## TASK DETAILS
Could you work out the number of lines in the listing that include the word "compared" and reply with that figure alone?

------------

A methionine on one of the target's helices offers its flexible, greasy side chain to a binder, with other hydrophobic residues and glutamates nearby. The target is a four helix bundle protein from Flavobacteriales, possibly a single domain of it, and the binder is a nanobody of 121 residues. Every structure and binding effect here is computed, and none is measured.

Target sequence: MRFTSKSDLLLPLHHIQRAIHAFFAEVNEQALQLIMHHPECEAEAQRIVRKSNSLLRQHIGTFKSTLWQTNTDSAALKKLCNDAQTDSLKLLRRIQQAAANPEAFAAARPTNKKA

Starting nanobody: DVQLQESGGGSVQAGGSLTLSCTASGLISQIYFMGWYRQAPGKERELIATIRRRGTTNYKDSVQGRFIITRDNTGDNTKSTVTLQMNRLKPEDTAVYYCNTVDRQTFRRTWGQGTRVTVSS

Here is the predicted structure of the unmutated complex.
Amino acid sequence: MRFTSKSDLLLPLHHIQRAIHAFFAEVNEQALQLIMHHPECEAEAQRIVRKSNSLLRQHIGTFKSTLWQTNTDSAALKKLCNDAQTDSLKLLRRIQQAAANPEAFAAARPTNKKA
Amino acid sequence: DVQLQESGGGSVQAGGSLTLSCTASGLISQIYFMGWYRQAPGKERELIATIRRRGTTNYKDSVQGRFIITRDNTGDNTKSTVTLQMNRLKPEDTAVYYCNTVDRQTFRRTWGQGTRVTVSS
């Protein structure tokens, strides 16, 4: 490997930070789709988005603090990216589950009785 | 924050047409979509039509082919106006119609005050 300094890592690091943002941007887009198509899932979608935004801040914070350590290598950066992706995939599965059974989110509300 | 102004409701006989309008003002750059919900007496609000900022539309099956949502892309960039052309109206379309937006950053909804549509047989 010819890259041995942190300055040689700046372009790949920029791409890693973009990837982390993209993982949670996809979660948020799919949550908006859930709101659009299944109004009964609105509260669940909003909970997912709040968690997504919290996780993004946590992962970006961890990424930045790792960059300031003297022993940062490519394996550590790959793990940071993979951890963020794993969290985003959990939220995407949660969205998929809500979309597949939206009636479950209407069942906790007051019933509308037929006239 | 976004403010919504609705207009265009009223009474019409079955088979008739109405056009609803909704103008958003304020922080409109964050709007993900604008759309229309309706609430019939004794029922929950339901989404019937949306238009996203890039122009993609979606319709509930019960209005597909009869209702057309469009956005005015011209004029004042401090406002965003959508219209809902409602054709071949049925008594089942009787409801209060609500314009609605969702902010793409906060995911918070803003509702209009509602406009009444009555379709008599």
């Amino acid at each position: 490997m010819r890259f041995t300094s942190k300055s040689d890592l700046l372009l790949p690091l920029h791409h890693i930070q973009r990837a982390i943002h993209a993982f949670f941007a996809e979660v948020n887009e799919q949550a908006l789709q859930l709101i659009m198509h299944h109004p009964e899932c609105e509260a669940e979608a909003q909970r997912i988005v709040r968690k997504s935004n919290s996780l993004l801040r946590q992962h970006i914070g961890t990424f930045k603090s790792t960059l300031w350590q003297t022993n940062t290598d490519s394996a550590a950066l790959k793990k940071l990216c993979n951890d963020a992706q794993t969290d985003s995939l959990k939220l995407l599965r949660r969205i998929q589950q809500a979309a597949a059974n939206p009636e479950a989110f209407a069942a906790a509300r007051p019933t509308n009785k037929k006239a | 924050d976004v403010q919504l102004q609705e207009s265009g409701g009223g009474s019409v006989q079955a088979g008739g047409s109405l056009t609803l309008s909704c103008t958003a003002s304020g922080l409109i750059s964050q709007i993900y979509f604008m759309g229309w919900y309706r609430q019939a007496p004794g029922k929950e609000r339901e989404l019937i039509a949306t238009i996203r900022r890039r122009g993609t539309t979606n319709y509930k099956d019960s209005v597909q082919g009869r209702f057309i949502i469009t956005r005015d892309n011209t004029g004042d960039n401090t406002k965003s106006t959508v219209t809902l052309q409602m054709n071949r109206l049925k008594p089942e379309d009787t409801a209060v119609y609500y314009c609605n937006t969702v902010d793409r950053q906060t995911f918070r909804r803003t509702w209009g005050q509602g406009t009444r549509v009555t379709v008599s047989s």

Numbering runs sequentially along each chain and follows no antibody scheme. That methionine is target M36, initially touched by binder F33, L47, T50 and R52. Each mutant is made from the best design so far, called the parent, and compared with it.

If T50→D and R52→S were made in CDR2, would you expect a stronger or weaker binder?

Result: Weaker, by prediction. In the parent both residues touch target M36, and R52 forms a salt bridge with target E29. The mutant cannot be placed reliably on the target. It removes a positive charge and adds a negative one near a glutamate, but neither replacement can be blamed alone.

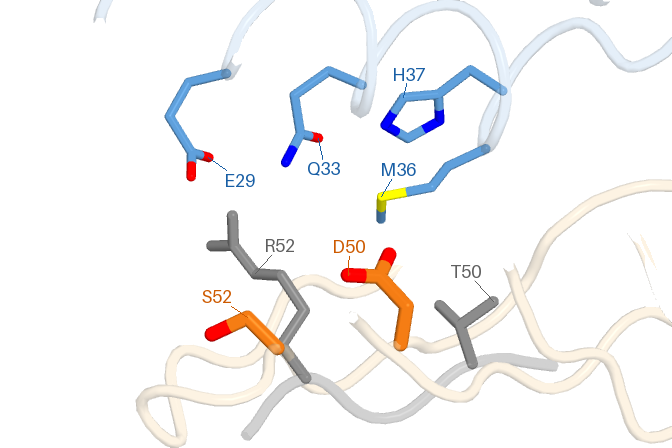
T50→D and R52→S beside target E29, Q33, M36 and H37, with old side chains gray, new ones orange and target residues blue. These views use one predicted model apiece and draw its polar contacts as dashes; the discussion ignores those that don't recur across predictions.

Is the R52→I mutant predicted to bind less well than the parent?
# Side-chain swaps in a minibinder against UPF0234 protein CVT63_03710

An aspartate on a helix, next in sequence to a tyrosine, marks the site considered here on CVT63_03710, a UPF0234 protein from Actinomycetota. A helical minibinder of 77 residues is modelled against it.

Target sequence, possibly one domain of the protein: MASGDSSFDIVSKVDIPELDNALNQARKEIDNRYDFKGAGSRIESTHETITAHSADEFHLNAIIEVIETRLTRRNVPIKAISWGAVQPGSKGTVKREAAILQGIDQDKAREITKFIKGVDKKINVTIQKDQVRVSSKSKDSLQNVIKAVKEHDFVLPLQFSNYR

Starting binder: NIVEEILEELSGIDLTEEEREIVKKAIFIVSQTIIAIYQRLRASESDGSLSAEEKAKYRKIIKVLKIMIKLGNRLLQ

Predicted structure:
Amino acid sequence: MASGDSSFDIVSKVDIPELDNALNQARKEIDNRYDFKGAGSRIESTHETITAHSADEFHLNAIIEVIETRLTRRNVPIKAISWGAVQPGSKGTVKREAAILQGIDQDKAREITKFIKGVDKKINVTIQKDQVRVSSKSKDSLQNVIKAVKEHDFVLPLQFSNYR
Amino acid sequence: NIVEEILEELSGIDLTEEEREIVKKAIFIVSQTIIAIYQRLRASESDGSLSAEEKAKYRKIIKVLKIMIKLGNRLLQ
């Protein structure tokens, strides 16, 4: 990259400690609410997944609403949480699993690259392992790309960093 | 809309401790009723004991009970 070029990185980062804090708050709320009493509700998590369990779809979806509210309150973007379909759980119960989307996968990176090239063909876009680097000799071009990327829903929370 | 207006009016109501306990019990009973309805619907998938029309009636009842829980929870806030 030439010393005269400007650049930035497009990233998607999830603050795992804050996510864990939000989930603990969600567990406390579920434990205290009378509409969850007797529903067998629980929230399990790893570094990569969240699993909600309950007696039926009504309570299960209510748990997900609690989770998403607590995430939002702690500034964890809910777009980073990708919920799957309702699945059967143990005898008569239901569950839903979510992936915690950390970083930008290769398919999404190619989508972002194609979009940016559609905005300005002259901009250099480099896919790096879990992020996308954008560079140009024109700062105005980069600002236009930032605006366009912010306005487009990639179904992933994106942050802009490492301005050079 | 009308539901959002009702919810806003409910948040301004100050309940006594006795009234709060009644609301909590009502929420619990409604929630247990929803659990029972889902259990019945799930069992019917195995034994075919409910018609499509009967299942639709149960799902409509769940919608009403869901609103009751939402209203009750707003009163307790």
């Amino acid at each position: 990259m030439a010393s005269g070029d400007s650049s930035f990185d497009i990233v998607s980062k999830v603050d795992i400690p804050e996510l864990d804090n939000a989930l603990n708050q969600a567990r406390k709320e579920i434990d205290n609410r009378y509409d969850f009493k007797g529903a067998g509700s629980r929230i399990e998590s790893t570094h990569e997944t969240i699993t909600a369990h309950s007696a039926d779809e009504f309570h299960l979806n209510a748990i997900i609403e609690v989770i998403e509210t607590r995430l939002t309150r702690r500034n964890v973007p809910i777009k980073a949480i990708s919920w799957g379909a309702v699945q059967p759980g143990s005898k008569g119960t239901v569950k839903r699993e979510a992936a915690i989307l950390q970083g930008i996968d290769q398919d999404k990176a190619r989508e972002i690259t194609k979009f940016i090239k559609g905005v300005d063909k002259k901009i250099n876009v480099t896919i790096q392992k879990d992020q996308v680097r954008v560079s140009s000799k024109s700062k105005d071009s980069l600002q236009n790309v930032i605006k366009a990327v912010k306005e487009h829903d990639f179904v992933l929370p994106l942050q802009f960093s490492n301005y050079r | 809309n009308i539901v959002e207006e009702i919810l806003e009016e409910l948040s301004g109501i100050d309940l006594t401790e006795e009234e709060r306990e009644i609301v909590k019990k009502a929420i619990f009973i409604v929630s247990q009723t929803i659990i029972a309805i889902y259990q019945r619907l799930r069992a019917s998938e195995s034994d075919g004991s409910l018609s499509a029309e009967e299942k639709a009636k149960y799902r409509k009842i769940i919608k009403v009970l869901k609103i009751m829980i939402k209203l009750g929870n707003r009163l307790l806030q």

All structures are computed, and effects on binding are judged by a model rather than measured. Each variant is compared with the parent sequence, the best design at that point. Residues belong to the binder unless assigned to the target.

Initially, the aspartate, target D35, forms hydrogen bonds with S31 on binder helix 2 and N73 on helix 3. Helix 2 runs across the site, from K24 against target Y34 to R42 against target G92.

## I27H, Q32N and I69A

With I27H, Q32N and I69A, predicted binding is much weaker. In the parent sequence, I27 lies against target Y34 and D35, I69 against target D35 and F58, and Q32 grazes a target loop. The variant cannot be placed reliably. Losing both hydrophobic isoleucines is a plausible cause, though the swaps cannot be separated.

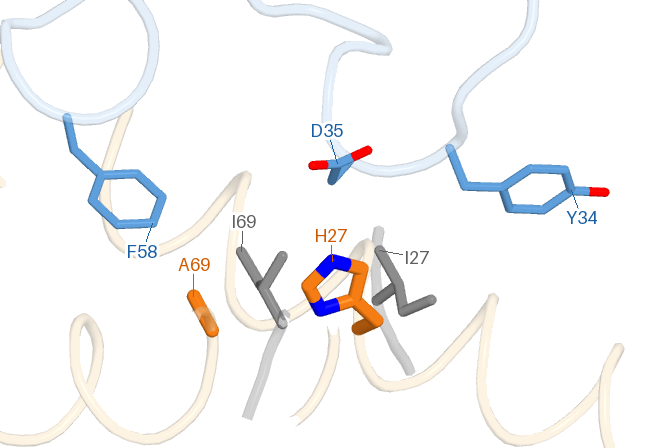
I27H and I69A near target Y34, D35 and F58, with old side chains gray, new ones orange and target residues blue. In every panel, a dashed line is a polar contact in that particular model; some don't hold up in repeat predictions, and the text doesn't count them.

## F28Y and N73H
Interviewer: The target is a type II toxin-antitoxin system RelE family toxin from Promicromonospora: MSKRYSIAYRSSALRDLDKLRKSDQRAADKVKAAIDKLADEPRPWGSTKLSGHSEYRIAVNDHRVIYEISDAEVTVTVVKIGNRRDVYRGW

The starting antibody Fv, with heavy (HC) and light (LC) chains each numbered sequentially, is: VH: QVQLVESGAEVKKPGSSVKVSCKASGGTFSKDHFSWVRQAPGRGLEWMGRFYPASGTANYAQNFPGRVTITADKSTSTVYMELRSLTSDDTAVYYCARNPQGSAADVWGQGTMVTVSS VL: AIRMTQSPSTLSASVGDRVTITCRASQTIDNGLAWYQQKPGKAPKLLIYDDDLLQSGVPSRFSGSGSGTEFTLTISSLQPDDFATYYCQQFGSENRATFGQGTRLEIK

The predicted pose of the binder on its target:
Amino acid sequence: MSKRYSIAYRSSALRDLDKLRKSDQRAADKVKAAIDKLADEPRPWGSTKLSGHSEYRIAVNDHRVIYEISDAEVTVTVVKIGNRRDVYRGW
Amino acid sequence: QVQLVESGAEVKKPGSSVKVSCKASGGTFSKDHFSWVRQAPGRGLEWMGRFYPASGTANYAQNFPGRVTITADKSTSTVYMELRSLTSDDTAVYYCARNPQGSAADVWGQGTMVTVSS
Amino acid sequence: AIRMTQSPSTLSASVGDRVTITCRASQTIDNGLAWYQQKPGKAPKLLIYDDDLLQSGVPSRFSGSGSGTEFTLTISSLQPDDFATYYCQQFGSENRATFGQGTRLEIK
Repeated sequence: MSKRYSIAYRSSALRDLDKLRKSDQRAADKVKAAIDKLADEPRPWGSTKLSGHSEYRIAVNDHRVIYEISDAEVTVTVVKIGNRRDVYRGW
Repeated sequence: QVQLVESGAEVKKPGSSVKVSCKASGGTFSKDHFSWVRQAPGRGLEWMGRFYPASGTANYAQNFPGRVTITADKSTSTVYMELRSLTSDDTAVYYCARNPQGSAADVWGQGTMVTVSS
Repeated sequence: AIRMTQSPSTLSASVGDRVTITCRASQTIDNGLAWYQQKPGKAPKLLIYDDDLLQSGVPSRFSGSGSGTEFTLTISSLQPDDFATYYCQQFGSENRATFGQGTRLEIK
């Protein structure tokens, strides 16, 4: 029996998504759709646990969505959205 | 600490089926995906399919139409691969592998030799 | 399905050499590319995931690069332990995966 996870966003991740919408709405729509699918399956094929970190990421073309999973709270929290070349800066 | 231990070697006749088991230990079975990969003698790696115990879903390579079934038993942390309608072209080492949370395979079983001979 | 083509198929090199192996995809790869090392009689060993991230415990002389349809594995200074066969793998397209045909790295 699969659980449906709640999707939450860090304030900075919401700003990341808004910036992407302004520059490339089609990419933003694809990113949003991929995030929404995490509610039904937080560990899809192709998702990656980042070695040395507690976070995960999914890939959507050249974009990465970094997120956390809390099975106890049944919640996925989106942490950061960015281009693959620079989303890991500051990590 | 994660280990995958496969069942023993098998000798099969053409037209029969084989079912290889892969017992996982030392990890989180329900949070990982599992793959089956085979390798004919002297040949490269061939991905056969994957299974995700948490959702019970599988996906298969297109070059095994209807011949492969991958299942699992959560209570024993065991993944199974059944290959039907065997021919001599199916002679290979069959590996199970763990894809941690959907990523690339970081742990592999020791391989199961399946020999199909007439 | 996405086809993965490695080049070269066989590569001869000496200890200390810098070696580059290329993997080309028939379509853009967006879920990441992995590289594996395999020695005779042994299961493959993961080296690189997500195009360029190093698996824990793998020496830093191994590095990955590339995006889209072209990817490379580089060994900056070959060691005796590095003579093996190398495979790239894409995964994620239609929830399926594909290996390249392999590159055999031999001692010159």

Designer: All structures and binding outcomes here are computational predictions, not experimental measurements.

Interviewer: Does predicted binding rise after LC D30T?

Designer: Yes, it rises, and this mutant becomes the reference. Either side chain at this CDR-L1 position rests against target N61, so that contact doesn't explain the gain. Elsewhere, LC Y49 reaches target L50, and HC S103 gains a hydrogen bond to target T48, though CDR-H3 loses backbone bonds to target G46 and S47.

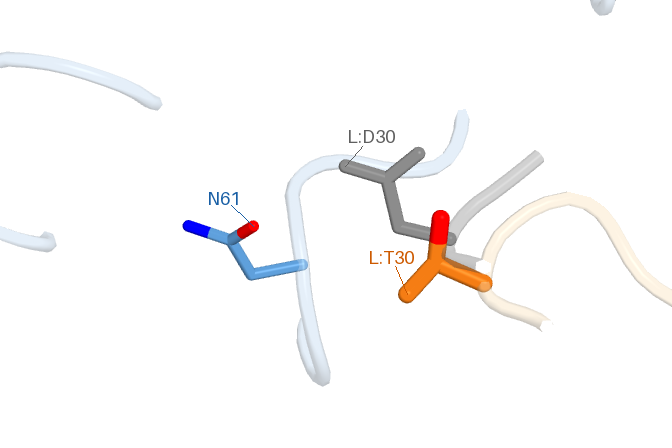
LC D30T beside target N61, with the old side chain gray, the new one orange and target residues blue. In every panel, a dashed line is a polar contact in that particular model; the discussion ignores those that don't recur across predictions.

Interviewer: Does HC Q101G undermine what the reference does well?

------------

## SOLUTION FOR THIS PROBLEM
2